* **INPUT DATA**:
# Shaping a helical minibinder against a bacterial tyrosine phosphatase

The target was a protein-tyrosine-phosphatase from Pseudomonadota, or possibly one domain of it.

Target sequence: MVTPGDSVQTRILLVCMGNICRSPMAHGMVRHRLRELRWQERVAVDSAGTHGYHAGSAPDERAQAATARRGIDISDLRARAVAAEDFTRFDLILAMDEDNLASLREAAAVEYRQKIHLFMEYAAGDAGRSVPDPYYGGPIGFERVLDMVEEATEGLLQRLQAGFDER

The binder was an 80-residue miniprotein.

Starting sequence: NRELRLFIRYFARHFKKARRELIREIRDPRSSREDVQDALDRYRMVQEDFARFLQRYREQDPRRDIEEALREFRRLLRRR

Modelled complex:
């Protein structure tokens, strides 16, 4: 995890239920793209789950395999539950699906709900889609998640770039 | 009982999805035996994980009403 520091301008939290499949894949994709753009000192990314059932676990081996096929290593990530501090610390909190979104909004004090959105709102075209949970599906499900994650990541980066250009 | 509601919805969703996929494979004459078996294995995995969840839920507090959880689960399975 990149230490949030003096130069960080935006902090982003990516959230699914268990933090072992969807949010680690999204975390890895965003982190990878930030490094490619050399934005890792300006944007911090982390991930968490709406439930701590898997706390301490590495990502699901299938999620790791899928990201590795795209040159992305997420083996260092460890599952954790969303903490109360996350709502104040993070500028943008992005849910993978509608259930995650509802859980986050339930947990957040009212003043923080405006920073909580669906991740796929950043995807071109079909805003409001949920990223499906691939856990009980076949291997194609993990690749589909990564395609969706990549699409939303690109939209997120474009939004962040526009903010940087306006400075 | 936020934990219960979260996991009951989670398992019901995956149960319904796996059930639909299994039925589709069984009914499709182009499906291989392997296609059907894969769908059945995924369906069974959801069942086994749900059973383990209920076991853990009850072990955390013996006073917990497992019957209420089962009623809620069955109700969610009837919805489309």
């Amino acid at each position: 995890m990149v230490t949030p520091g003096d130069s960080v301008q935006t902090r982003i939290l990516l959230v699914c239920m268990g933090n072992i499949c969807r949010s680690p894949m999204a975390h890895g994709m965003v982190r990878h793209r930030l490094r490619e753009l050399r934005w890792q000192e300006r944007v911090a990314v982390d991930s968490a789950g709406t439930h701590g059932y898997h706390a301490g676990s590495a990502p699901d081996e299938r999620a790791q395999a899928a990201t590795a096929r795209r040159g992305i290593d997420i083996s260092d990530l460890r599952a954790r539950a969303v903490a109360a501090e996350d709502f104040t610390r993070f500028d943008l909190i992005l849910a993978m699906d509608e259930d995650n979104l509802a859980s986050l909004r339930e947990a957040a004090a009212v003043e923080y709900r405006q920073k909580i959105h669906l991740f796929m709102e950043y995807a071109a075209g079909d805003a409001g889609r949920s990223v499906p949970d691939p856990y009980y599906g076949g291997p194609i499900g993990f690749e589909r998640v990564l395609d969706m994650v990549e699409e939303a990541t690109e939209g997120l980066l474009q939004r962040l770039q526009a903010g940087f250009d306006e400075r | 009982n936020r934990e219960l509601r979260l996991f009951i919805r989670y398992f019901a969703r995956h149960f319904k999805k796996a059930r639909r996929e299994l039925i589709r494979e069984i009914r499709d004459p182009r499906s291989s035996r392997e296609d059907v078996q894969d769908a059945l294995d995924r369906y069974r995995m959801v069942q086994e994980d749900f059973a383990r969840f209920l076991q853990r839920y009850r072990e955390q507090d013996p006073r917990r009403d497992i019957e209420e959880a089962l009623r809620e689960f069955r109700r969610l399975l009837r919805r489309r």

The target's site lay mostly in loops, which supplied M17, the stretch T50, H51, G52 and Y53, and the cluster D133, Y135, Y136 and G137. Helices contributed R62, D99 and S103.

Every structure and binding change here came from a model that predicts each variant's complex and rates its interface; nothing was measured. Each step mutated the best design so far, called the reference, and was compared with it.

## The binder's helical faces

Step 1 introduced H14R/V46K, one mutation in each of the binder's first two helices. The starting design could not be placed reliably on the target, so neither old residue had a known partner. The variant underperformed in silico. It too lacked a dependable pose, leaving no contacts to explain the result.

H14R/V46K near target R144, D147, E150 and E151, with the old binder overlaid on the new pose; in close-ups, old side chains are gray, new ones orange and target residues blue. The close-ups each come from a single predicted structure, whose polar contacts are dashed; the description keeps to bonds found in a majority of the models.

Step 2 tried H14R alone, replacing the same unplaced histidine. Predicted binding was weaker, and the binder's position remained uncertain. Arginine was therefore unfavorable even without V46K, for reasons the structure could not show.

* **WHAT NEEDS TO BE DONE**: Reproduce the records above exactly, from the first line through the line containing "The target was", and output nothing else.

* **OUTPUT FOR THIS EXERCISE**:
# Shaping a helical minibinder against a bacterial tyrosine phosphatase

The target was a protein-tyrosine-phosphatase from Pseudomonadota, or possibly one domain of it.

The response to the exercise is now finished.